In reply to said answer plaintiffs plead their minority and the cover- ' ture of Mrs. Walker, denying that Schneider & Davis and said company were innocent purchasers. That the deed of trust given by W. C. Walker and Sarah E. Walker to Schneider and Davis included certain personal property which was of value more than sufficient to pay off and discharge the debt secured, and that by their gross negligence they permitted said personal property to be squandered and lost, by which the lien upon the land was released, it being the separate property of Mrs. Walker, and stood only as surety, and that the sale of the land under the trust deed was, as to Mrs. Walker, void and of no force, the same having been bid in by said Schneider & Davis. That the sale to Sehneider-Davis Company was fictitious and fraudulent. It was further alleged that W. C. and S. E. Walker had conveyed said land to plaintiffs, and assigned to them all claims for damages against said Schneider'& Davis growing out of said transaction.

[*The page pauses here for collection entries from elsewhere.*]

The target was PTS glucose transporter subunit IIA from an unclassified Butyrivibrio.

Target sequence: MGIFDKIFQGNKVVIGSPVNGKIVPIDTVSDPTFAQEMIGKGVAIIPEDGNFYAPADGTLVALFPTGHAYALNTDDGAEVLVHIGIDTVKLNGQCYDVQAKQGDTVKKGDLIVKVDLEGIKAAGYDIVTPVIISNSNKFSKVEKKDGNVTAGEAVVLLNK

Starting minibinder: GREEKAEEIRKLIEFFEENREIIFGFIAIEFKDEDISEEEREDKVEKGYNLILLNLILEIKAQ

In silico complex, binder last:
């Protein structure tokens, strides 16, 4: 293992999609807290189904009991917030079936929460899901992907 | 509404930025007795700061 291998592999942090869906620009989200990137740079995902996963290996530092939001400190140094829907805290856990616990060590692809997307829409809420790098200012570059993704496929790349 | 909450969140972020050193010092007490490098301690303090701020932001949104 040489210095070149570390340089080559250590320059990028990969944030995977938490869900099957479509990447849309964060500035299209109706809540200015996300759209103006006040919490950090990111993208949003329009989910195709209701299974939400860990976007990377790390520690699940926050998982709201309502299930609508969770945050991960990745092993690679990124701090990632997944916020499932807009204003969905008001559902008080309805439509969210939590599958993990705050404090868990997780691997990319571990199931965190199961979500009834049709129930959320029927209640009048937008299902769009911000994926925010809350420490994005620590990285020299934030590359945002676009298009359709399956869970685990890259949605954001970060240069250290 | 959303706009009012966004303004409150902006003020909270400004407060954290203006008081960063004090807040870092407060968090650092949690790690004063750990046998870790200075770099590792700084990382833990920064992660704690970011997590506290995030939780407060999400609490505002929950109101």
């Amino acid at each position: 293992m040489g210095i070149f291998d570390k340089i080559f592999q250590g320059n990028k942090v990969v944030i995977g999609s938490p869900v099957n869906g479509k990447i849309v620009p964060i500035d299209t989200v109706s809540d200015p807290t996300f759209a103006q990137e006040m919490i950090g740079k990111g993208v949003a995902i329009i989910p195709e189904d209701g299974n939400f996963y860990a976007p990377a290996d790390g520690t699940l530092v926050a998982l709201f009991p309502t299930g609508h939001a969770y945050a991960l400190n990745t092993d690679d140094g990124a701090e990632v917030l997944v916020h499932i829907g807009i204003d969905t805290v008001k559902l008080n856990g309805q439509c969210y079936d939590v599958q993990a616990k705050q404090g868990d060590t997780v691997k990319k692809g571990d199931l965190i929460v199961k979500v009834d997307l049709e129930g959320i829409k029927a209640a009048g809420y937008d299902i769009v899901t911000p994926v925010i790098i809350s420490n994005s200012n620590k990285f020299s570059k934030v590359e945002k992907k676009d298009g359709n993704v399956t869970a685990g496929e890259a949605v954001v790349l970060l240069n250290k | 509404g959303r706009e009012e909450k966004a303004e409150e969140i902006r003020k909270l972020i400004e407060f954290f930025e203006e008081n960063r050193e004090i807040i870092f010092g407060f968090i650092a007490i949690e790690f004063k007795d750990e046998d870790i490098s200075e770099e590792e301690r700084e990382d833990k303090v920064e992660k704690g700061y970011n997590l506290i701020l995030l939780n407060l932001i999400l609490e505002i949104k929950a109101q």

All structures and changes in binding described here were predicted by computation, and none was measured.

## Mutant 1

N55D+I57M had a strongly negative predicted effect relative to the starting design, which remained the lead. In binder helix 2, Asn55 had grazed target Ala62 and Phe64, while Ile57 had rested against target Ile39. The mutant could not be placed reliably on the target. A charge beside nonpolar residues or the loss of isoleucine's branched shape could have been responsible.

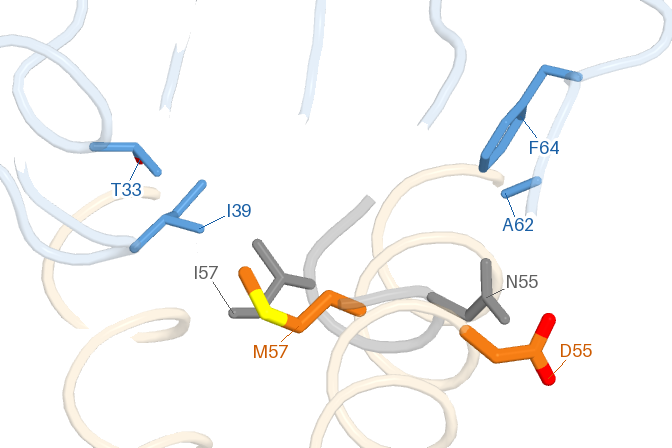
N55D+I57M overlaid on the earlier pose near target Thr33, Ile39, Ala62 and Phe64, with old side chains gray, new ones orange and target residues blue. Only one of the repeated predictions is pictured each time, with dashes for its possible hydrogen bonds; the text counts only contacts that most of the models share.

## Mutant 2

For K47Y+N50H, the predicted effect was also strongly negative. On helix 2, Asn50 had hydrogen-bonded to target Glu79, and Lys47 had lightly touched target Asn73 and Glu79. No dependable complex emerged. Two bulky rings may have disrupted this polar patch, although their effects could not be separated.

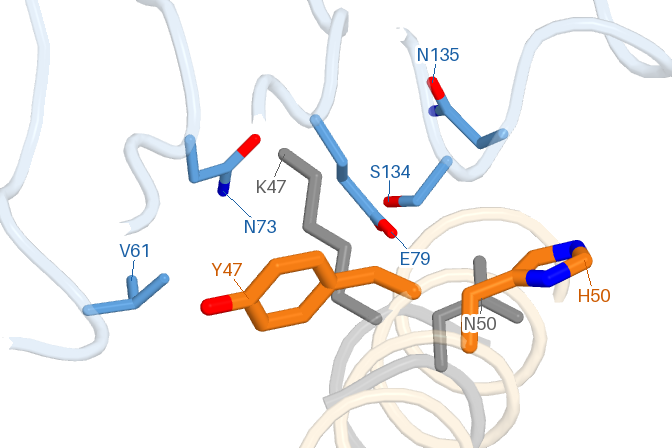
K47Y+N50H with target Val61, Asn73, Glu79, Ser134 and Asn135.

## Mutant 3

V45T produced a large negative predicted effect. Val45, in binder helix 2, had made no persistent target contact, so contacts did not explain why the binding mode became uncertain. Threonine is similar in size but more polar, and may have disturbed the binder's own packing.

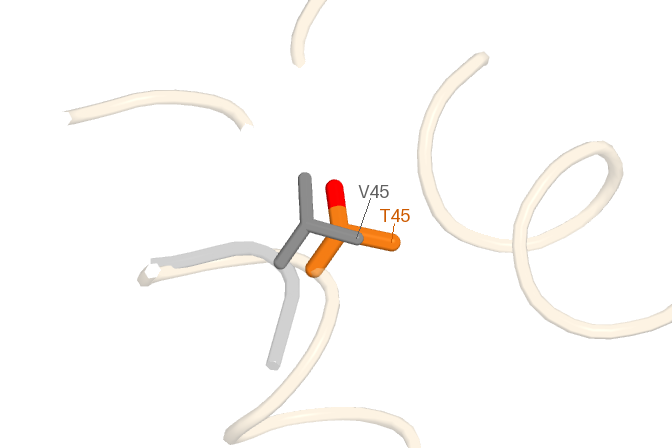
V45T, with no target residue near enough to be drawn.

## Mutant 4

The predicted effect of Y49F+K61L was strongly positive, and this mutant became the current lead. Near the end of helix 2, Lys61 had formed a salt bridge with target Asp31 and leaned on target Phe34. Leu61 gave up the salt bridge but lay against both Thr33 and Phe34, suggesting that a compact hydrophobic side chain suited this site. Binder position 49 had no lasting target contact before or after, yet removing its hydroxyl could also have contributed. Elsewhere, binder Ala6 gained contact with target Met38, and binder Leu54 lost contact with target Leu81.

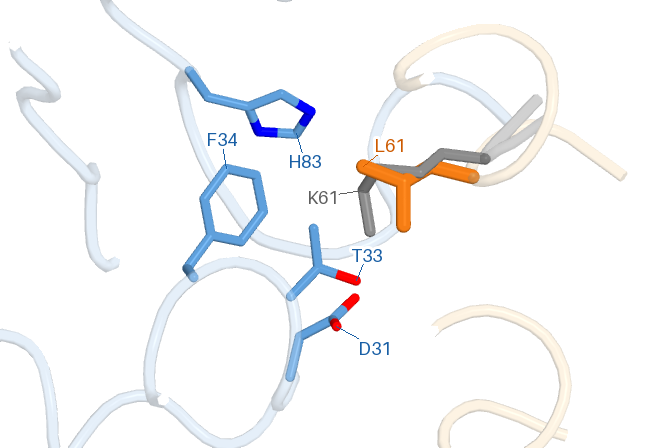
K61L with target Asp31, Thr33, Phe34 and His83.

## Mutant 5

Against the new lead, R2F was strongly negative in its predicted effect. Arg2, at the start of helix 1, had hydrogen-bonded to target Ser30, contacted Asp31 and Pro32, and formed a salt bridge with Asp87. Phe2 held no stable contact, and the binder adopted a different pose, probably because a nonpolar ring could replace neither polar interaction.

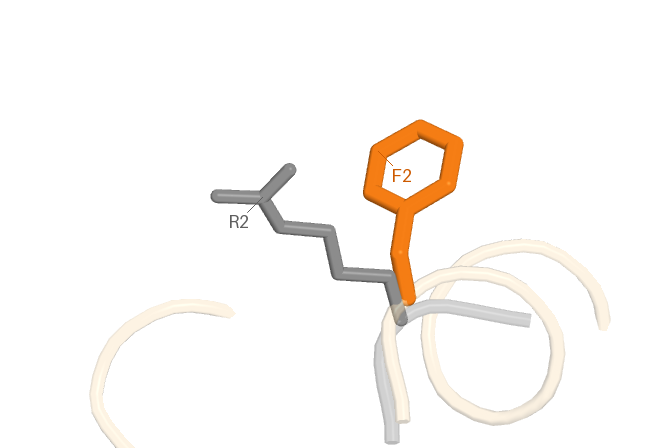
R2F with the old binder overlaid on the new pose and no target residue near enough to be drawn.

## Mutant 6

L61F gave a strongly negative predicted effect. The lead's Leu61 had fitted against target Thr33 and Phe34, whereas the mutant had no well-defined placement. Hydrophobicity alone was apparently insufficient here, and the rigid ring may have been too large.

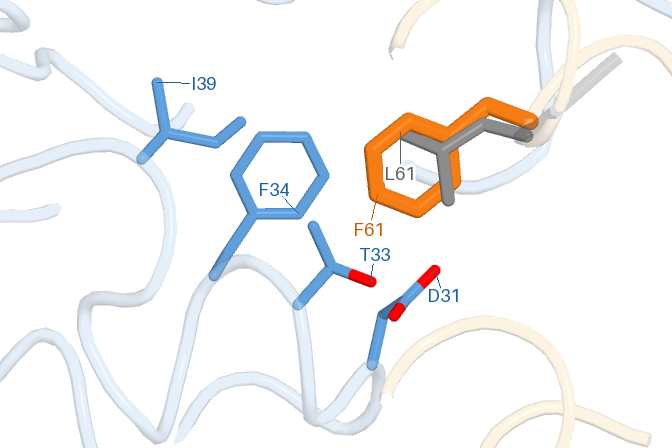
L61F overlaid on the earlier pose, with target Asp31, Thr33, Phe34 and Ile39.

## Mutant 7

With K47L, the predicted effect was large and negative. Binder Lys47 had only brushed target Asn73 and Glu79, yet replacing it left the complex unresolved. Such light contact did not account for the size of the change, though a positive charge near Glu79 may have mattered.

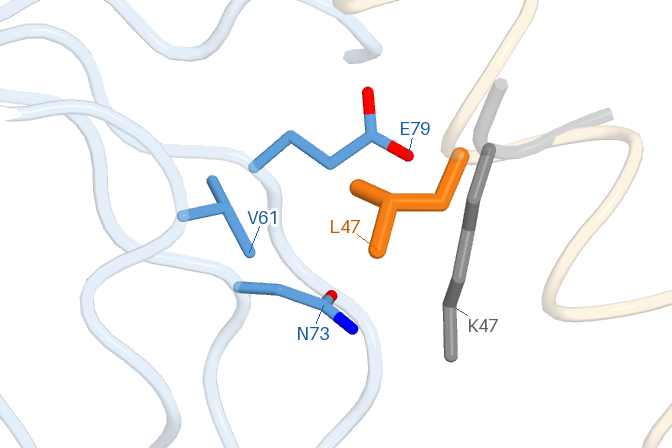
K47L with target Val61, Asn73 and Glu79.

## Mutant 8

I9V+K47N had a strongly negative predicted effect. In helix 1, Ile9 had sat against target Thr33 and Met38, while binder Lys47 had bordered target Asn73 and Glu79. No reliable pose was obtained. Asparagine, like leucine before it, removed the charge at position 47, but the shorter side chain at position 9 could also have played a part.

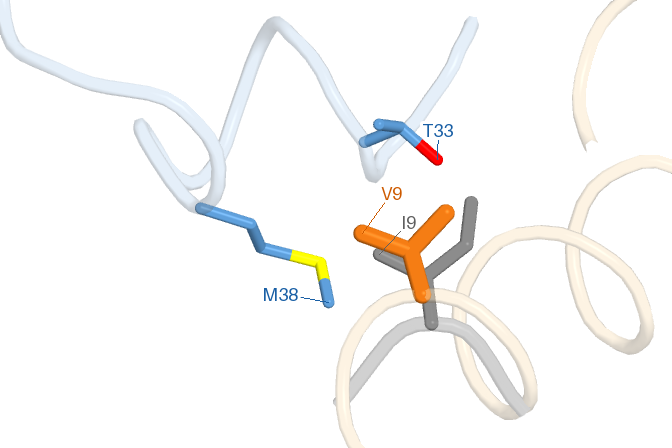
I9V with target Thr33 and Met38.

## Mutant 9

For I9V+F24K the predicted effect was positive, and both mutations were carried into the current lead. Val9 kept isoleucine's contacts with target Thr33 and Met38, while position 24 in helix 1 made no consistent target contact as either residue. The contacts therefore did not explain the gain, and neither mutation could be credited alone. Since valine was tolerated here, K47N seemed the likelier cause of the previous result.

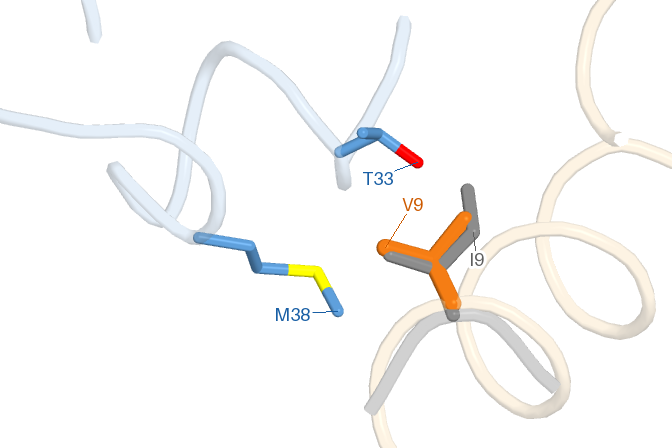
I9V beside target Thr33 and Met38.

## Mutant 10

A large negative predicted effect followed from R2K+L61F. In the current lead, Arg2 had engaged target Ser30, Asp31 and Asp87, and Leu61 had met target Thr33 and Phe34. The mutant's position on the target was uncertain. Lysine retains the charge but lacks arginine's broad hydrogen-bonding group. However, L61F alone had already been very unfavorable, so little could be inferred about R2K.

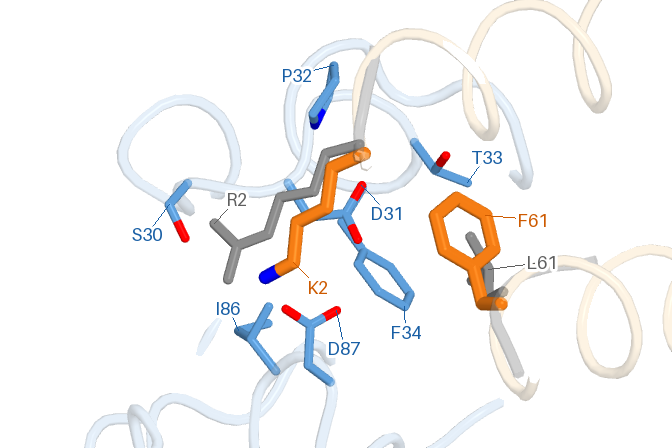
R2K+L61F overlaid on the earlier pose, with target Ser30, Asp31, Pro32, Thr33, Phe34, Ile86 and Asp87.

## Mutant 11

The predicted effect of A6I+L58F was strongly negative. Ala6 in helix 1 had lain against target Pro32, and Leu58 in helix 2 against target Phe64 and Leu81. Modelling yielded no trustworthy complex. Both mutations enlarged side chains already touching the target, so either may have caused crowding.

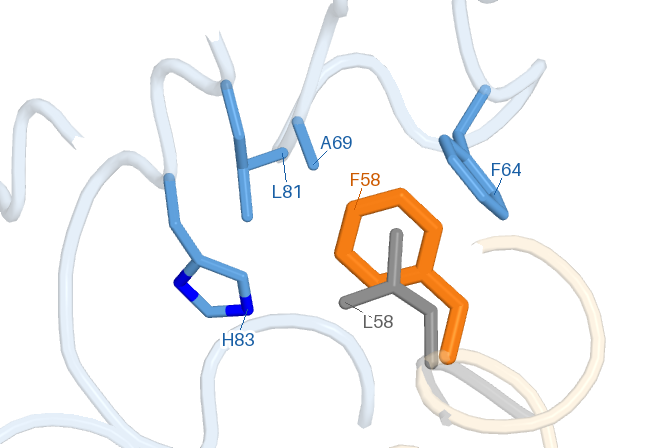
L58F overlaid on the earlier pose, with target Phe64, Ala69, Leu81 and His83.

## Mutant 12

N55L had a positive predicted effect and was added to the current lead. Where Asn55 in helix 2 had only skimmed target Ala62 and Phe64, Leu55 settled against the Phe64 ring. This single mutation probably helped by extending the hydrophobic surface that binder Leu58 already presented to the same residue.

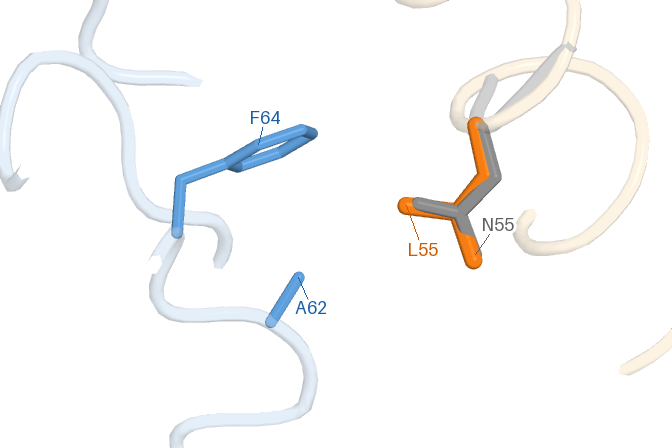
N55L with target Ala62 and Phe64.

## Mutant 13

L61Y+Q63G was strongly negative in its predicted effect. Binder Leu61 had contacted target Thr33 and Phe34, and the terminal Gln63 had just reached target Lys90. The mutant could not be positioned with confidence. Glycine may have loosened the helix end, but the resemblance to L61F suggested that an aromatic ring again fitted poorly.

In reply to this last supplemental petition of plaintiffs, defendants plead a general exception, several special exceptions, the statute of two years limitation to the claim for damages, general denial and various special answers. Special issues were submitted to the jury, and upon the findings a judgment for the land was entered for plaintiffs.

Appellants, by exceptions to plaintiffs’ petition, which the court overruled, and which action of the court is here complained of, questioned the right of plaintiffs to prosecute in this suit an action for the recovery of the land and. to set aside, for fraud, certain judgments affecting the title to said land; the contention being that as third parties have become possessed of said land, such an attack upon the judgments is collateral, although made in the court rendering same, and further, that a suit attacking a judgment for fraud can only be maintained against the parties to the judgment, or at least to the fraud.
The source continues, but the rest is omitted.